Similar reasoning explains why FirstEnergy and other utilities supported the recent rollback of Ohio’s energy efficiency standard, Kushler said. “Arguably, at least under traditional regulation, the utility would have some obligation to minimize costs to their customers.”
However, that’s not what happened with Ohio Senate Bill 310, he says. The new law, signed by Gov. John Kasich (R) in June, freezes the renewable energy and energy efficiency standards for two years and then scales them back significantly.
“Energy efficiency was saving electricity at about 2 cents a kilowatt-hour—far cheaper than any source of supply—and yet the vested interests were successful in decimating Ohio’s energy efficiency policy,” Kushler said.
So far, three of Ohio’s four electric distribution utilities have said their energy programs will continue for at least part of the freeze period under SB 310. FirstEnergy is the exception.
“At this point we have not made any decision as to whether we’re going to make any changes to our current plan,” Colafella said.
“I would be totally shocked if they do anything but cancel those programs,” said Rob Kelter, an attorney with the Environmental Law and Policy Center. “It would negatively affect FirstEnergy customers, but it would help their unregulated affiliate sell more electricity.”
Meanwhile, on the federal level, FirstEnergy’s ongoing FERC challenge aims to exclude demand response from the results of May’s capacity auction for 2017-2018.
“We believe that removing these demand resources from the capacity market is going to provide vital compensation for essential physical assets like nuclear, coal, [and] gas base load plants,” Colafella said. “It’s going to help foster properly functioning capacity markets.”

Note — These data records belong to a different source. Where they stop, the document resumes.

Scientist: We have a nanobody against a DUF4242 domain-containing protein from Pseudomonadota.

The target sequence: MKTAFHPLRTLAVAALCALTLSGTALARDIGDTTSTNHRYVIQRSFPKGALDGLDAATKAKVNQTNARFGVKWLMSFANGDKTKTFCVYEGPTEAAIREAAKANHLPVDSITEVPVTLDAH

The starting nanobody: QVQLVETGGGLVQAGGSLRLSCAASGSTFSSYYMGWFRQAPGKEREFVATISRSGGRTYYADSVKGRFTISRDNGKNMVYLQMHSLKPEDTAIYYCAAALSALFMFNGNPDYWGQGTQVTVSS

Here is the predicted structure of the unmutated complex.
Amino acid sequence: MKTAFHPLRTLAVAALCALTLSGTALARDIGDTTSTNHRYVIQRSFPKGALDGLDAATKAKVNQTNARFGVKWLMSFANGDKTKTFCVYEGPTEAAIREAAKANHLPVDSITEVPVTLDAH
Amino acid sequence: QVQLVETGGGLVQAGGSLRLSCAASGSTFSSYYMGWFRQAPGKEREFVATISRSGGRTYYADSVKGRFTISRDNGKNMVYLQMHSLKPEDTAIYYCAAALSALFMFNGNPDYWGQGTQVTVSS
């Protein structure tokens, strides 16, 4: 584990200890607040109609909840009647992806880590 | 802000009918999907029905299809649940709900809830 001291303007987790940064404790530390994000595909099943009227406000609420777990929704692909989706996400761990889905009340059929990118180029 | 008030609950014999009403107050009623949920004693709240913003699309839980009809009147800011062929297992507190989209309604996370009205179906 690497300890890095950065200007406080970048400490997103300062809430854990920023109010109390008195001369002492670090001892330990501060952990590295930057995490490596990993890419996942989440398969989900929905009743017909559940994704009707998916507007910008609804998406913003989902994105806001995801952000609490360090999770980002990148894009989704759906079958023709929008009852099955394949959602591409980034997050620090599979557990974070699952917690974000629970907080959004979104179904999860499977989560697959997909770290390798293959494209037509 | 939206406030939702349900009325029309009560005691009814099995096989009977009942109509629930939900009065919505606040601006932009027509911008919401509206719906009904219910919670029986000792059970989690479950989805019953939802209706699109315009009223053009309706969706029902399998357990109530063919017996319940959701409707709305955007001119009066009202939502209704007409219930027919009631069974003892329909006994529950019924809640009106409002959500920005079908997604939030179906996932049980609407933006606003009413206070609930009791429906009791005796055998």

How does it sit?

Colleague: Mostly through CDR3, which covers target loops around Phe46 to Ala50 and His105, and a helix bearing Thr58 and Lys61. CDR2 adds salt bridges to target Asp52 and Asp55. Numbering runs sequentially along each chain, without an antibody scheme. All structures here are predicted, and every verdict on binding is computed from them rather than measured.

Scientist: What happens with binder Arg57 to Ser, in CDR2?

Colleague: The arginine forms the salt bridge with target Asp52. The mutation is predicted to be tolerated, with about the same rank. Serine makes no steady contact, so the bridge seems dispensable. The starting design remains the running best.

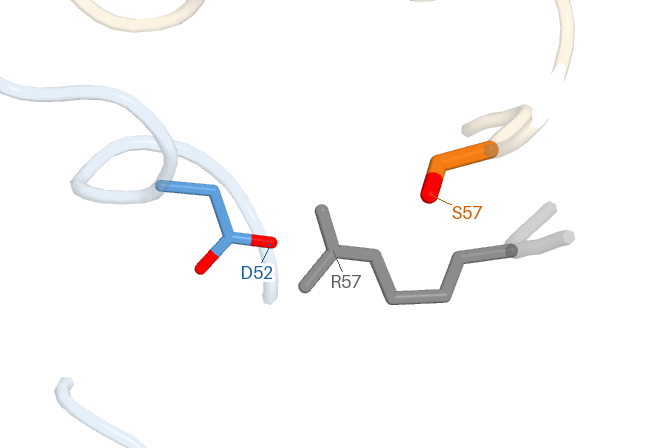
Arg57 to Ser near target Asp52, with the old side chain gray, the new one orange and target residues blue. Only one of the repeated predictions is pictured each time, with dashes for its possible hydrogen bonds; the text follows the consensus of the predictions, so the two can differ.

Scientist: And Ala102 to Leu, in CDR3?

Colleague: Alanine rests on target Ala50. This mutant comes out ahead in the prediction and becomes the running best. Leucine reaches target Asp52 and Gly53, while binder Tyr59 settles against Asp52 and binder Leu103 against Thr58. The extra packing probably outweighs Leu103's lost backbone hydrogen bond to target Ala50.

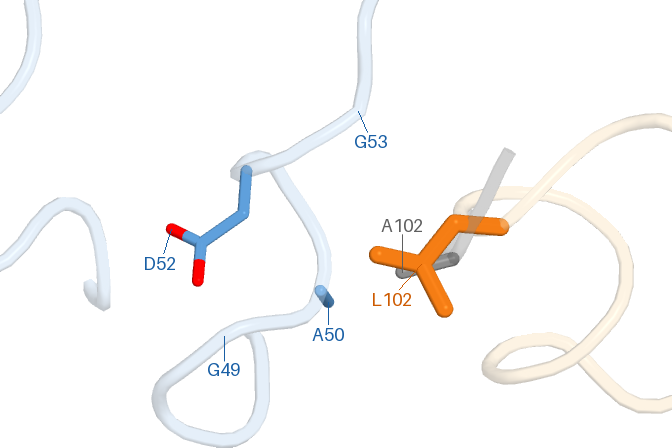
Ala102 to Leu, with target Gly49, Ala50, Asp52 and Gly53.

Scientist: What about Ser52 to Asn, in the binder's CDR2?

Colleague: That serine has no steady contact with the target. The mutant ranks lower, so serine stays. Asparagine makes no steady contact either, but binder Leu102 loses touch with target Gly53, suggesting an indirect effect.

“Demand response presents absolutely zero reliability concerns,” Sawmiller noted. “It won’t freeze like a coal plant did during the polar vortex. In addition, it’s incredibly cheap. This applies downward pressure to capacity prices, lowering electric bills for all customers.”
“If FirstEnergy is able to reduce the amount of demand response that goes into these auctions, it will raise prices for customers,” Sawmiller added.
“Having demand response bid in lowers the price for all the generators that bid in,” Kushler agreed. Conversely, keeping demand response out would raise the auction’s closing price. In Kushler’s view, FirstEnergy’s attempt to exclude it is yet another “classic conflict of interest.”
ACEEE, the Sierra Club, and the Environmental Law & Policy Center are members of RE-AMP, which publishes Midwest Energy News.